Bob gave me a long, strange look. I froze. He’d hardly ever caught my eye before. He turned away and lifted his gaze into the branches of the banksia. His face was lit by the fretwork of light sheering off the saw-toothed leaves. A jagged mosaic capered on the lawn beneath.
‘They’ve been at it for years. I knew what was going on. Thought it would just blow over. But it didn’t. I wasn’t in it for money. I really wasn’t even in it. They just needed me, the famous footballer – so they could mix it with all the smart alecs in the members’ bar at the MCG. They’re fascinated by all that shit, like footballers calling them by their first name. So grateful they’d give them presents.’
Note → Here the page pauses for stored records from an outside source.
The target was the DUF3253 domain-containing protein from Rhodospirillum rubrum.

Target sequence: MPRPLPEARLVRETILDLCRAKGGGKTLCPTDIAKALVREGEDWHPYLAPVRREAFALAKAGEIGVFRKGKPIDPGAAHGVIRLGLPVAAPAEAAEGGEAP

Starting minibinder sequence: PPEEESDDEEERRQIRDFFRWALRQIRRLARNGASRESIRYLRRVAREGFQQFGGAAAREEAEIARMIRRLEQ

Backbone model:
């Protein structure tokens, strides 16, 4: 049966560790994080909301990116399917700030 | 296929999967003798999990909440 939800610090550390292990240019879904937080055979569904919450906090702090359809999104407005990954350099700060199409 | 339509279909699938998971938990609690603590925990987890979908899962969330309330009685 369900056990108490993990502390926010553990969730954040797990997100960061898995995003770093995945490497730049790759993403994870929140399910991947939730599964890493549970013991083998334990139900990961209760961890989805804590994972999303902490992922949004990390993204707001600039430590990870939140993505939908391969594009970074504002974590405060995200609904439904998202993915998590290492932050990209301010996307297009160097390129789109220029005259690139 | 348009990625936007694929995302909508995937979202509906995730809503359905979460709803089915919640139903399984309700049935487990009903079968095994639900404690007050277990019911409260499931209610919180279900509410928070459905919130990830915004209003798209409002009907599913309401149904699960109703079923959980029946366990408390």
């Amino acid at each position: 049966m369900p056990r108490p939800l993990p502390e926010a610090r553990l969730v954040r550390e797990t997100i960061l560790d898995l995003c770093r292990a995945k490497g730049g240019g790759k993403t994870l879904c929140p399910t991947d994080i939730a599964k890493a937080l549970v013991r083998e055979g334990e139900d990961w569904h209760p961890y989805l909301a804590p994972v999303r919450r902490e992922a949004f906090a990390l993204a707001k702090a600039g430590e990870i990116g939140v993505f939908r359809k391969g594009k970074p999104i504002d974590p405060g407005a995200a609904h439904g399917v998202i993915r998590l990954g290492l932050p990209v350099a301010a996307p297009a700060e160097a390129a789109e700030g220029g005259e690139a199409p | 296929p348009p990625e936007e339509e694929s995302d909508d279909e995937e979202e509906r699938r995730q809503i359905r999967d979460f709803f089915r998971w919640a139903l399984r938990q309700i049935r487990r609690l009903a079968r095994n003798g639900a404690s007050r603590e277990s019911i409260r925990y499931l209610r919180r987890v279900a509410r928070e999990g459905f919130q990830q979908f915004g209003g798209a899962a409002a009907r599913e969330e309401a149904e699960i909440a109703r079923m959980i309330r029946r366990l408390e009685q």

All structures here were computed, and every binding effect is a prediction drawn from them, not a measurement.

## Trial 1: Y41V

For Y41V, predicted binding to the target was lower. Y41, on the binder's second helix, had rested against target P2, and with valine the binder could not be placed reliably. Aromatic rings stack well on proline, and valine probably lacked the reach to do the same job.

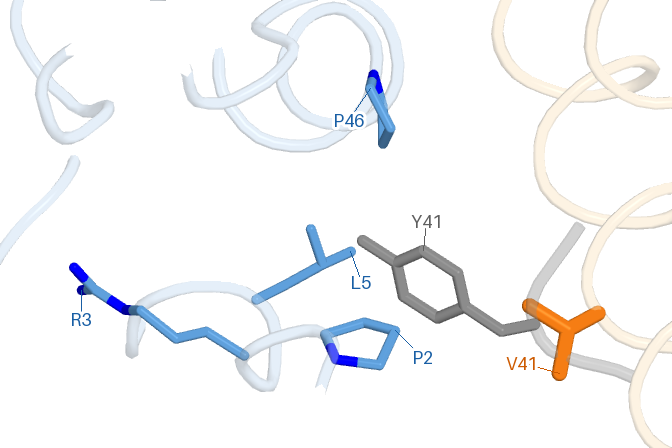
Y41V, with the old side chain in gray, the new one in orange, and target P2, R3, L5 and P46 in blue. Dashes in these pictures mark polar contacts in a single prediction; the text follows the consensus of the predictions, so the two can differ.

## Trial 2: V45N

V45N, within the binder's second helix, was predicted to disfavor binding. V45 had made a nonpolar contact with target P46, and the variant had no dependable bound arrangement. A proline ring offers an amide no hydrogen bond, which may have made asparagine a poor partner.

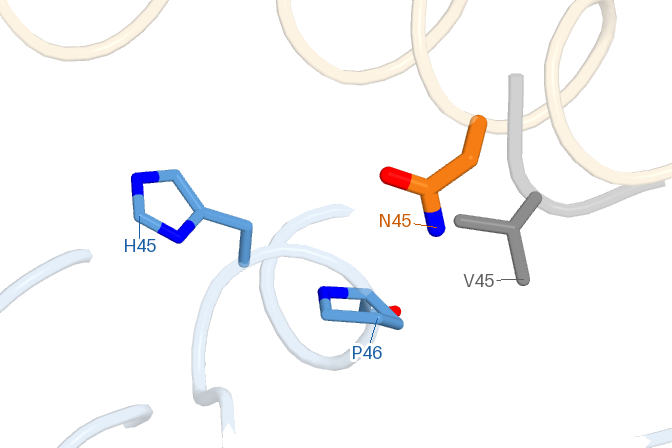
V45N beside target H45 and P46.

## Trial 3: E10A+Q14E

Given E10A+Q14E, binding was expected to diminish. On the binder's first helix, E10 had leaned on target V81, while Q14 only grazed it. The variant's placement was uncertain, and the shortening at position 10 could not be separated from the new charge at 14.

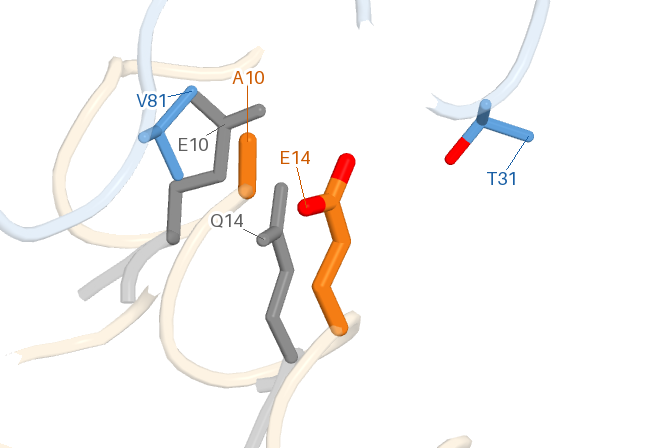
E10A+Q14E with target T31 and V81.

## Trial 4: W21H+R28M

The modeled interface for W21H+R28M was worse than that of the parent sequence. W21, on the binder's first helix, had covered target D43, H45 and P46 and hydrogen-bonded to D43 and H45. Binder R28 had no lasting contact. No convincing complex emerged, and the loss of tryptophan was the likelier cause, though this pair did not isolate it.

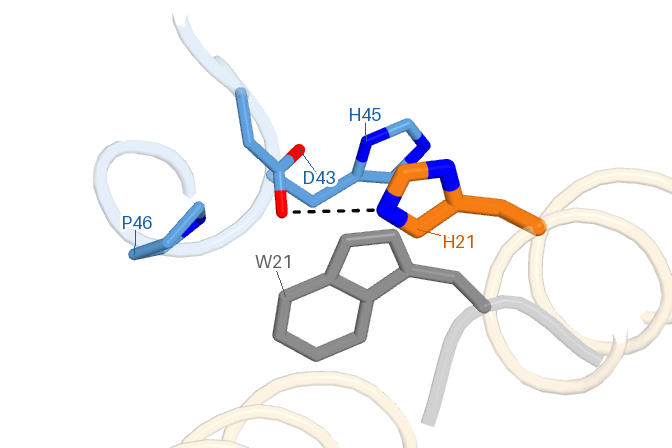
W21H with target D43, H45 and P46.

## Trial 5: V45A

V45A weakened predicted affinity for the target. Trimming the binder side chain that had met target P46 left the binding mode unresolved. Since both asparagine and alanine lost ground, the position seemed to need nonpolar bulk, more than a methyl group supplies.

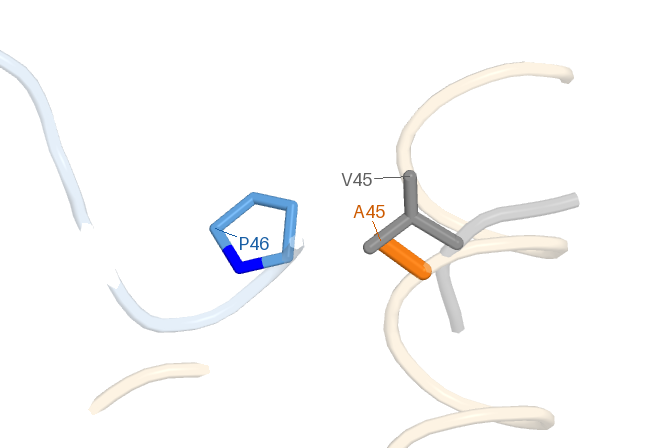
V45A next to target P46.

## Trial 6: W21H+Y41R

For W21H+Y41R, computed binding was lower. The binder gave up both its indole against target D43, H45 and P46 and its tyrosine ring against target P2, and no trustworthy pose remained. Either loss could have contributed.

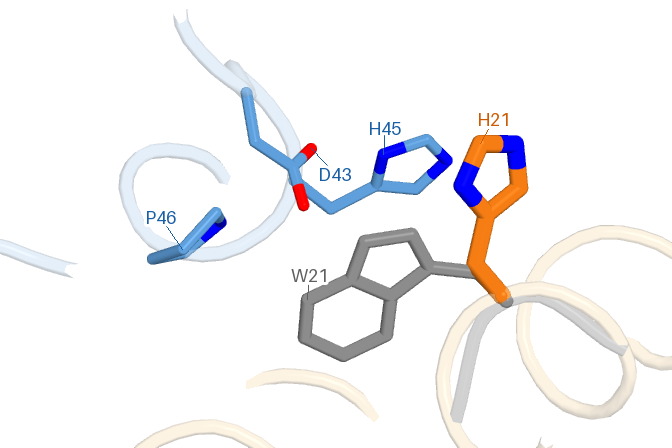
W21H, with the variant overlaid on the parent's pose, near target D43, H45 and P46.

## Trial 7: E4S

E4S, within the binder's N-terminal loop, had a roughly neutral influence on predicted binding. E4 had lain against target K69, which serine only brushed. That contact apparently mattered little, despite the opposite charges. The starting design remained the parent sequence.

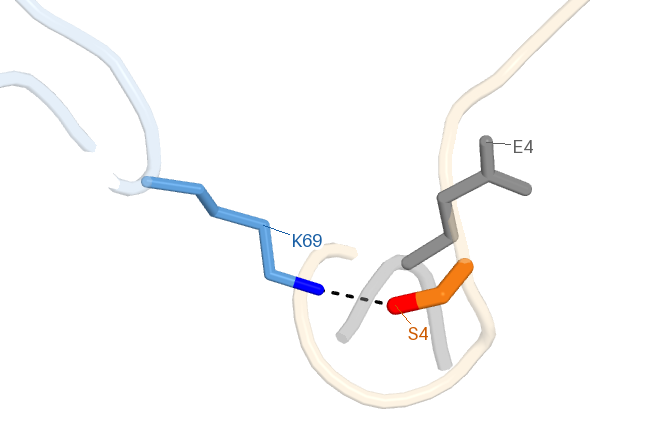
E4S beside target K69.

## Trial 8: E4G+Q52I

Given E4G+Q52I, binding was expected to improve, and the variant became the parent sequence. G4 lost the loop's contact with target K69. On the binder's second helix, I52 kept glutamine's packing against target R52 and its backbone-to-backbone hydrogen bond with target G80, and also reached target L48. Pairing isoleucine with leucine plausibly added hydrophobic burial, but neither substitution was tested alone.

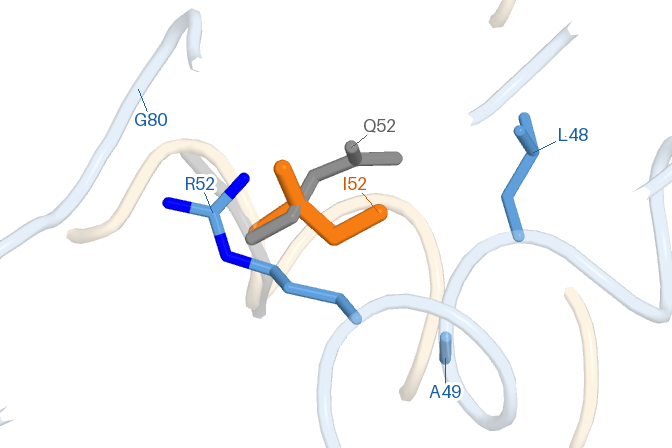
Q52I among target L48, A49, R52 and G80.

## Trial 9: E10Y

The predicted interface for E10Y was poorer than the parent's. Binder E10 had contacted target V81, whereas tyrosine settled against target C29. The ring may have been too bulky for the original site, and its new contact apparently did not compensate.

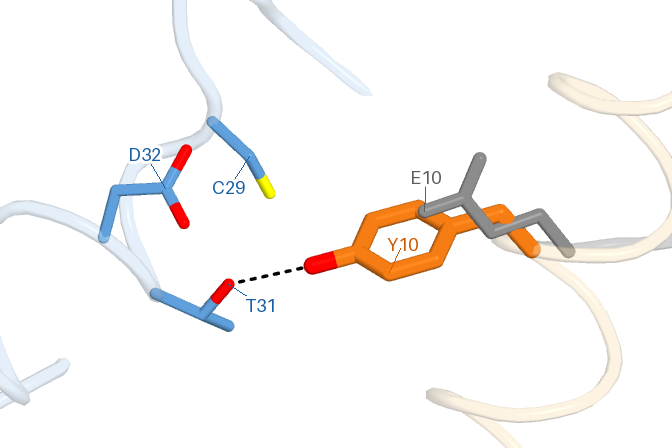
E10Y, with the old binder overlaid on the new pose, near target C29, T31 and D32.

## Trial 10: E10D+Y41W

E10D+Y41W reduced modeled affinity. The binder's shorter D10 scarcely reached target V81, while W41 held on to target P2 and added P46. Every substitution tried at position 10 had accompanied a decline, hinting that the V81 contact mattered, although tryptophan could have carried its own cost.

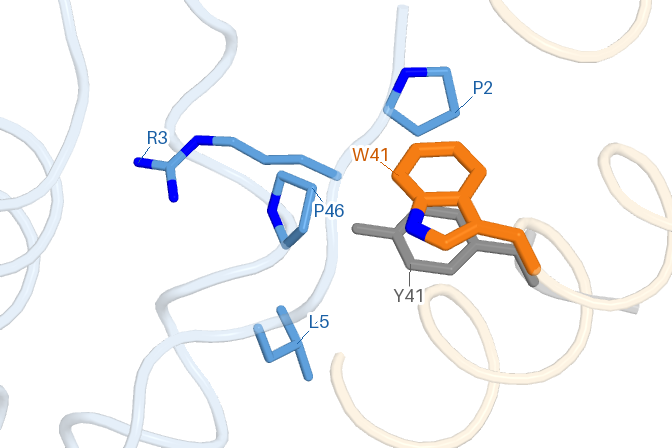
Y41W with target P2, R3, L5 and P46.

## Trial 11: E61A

He looked back at me when he said ‘presents’. Stared, really.
There was a mighty sadness in that look. It broke my heart, I really liked the big lumbering bastard.
Bob returned his gaze to the tree like a man who thought he might, well, who knows what Flying Bobby Phillips thought. Pak-ar pak-ar, shouted the wattlebird. Interview over.
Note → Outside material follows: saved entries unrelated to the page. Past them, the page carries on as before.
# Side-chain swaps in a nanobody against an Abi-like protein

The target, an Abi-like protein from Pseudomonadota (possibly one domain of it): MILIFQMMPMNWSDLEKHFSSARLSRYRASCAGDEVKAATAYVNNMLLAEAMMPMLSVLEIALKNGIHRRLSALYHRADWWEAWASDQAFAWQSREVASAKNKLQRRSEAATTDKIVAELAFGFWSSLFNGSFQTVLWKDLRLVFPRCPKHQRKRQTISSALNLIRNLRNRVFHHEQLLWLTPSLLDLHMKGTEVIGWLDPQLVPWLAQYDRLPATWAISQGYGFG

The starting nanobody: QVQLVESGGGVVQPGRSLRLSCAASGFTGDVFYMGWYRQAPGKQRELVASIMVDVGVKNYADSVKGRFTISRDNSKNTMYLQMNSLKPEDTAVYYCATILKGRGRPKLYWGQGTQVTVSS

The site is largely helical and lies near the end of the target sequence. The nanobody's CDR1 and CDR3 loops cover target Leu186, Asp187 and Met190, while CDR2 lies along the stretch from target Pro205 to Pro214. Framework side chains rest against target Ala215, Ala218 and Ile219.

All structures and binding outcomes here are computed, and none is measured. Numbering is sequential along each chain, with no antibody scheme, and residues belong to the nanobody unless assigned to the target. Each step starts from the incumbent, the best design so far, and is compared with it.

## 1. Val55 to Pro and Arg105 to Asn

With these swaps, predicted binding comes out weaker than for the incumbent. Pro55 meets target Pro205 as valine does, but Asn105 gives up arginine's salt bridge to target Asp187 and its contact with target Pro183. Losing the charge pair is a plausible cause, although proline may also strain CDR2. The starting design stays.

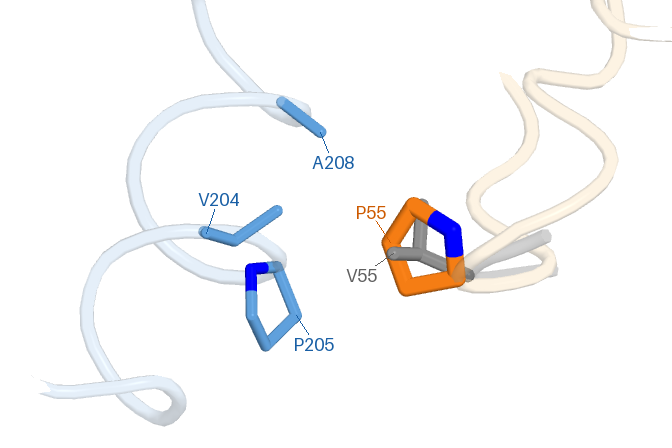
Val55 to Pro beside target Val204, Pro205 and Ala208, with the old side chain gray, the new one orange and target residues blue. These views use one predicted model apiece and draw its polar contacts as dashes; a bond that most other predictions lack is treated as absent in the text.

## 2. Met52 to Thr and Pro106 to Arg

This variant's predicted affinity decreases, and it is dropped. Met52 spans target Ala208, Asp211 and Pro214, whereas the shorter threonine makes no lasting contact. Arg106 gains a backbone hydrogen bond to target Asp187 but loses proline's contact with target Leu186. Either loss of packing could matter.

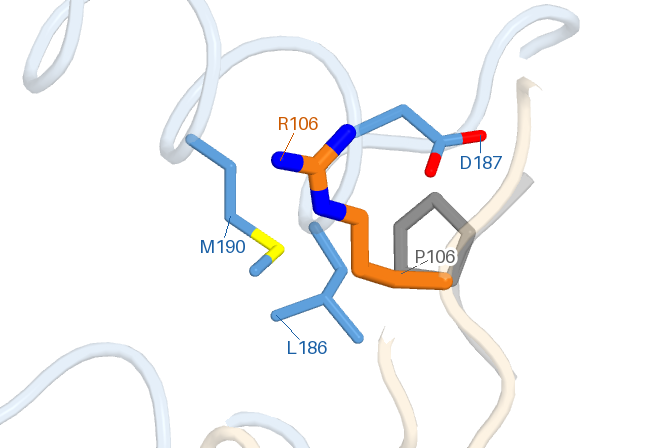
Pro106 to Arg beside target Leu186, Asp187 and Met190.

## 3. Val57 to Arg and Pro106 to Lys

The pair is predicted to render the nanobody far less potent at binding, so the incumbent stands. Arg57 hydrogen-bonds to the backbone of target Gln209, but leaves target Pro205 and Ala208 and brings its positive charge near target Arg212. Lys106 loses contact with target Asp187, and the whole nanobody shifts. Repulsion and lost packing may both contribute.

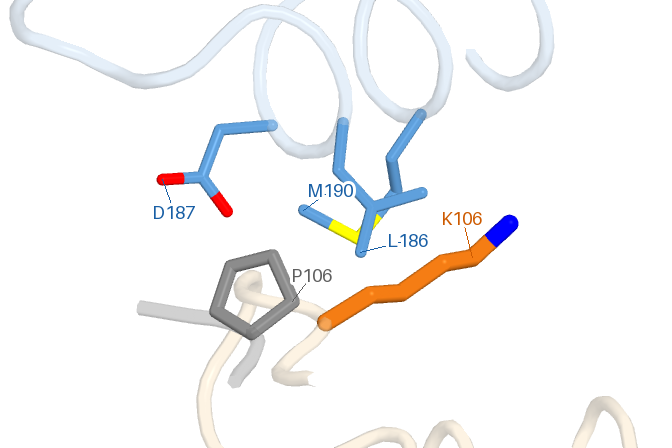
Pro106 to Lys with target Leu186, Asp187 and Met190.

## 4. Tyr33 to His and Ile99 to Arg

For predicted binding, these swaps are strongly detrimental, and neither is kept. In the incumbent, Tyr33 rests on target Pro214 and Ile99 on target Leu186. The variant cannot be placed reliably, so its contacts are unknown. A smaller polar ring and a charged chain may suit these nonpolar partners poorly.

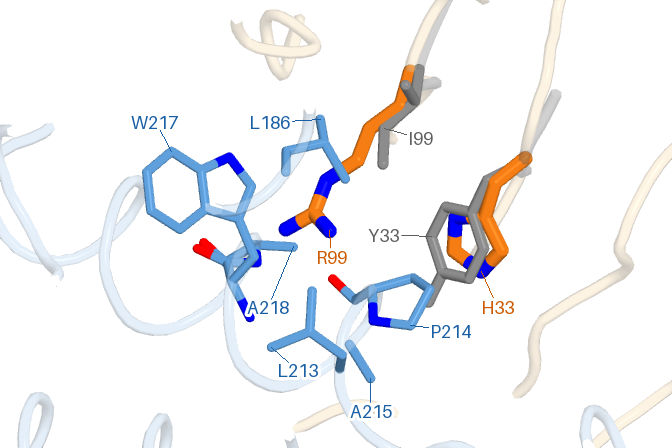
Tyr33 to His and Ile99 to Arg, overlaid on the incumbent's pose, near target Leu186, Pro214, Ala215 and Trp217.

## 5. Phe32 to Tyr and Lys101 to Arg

‘Take it easy, Bob,’ I called as I left, more uncertain than when I arrived.
I collected my bike from where I’d hidden it in the gully and took a winding bush path back along the river to Uncle Marco’s farm.
I wasn’t sleeping well. I’d lie awake listening for steps on the verandah, whispers in the dark. I was exhausted. One morning I woke with a start. The sun was well up and there was a strange ute parked in the yard. The Dominator. What was he up to? I stared at the ute as I dragged on my shorts.
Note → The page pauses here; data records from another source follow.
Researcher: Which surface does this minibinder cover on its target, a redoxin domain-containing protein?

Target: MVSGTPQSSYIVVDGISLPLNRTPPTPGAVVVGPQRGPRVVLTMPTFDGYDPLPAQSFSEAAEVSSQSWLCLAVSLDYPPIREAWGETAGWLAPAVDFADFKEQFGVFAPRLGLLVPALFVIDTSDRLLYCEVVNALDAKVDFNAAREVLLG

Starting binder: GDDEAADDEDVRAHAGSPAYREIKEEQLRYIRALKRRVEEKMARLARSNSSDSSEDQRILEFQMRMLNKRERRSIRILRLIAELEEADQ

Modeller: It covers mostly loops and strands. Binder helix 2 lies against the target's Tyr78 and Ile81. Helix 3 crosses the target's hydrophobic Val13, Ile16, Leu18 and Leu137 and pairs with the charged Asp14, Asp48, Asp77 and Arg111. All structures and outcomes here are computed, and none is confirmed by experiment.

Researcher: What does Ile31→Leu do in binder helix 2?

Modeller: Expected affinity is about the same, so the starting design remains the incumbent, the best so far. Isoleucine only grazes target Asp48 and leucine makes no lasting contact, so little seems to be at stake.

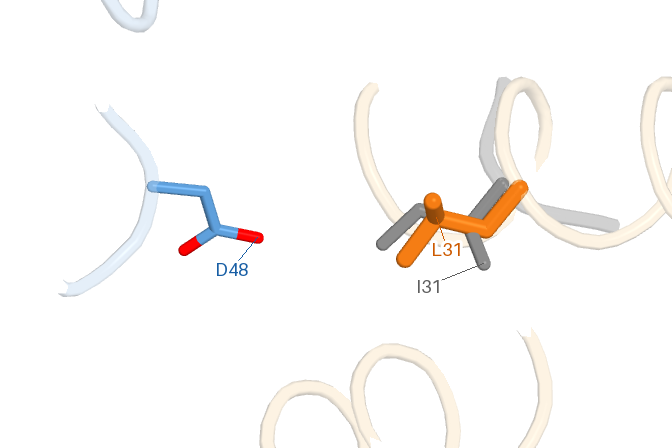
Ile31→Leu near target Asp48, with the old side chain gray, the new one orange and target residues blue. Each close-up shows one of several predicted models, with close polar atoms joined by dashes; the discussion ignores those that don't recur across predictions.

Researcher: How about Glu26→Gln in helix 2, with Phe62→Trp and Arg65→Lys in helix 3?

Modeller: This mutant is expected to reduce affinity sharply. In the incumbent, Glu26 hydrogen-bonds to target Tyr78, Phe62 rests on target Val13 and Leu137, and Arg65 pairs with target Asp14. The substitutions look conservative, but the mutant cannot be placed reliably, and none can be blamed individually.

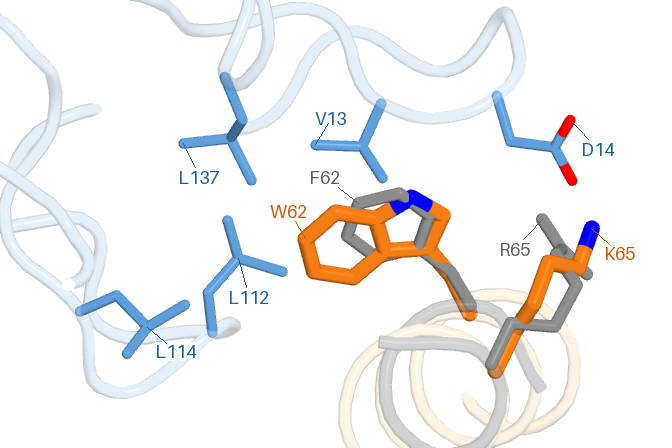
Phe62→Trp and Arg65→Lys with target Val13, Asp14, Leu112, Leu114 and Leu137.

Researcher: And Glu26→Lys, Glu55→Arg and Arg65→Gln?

Dom was sitting awkwardly at the verandah table, cradling a cup as if unsure what you did with them.
‘G’day, Dom. Looking for a hideaway?’
A glum stare from a spotlit deer can look like stupidity so I went to rephrase the question when Giovanna came from the kitchen and sat beside him. She had the same look.
‘They’ve found Baras,’ she said. ‘Drowned. Picked him up at dawn this morning.’
Once again my mind acted on selfish impulse and went to rejoice and then I saw her face and realised. Her husband. Drowned.
‘How did it happen?’ I asked and went beside her chair and put an arm around her shoulder. She slumped against me.
‘He washed in to the island. Stoker’s missing too.’
‘Stoker.’ Christ, it was too good to be true.
She seemed to sense my struggle to camouflage relief. ‘Dom’s worried that someone’s killing anyone who knows anything.’
‘But you said Baras drowned.’
‘He did, but he hasn’t dived for years. What was he doing in the water?’
‘Looking for the lost shipment,’ I offered.
She shrugged. I looked at Dom, whose deerlike expression was becoming more doe than buck.
‘Well, could Stoker have done it? Business argument?’
‘But it was his boat, and his wetsuit’s missing too. The boat’s still anchored off the island,’ Giovanna added.
‘Maybe it was an accident. Maybe the compressor failed. Gassed them. It happens.’
‘Both of them? Hardly.’
‘There’s gunna be a conquest,’ Dom said.
‘Inquest,’ Giovanna gently corrected. ‘There’ll be a coroner’s inquest.’ Dom looked at her as if she was Barry Jones. ‘Dom’s worried because he had to dump the fishmeal.’
‘Why?’
‘Stoker asked me. I was scared.’
‘Where did you dump it?’ I asked.
‘At sea,’ Dom replied, as if it were a stupid question. ‘Out at sea. Just disappeared.’
‘You dumped the contaminated fishmeal out at sea?’
He looked at me as if I’d turned over the gallows card.
‘Anyone see you?’
‘Stoker. We went in his boat.’
‘Which will have traces of the food in the hull. Cops’ll be going over it already.’
‘Probably. And me ute.’
‘Is that the shit in the tray?’
‘Yeah.’
I stared at them both.
‘It’s not Dom’s fault, he was just doing a job,’ Giovanna said, trying to support her cousin.
‘But when they’ve finished the boat they’ll start looking —’
‘That’s what we’ve been talking about. They’ll want to talk to Dom about the fishmeal.’
‘Someone else to blame.’
That made them look even more downcast.
‘Look,’ I said, thinking as I spoke, ‘light a fire in the yard … chuck on those old fence posts and branches … and we’ll sweep out Dom’s ute. No, no, we’ll vacuum it and put all the shit on the fire, then we’ll wash down the ute with bleach or something.’
‘But what about the boat?’
‘It’s probably too late to do anything about that, but if Dom’s ute is clean at least it puts the transport of the feed in Stoker’s … but we don’t even know what’s happened to him yet. Let’s just do the ute first.’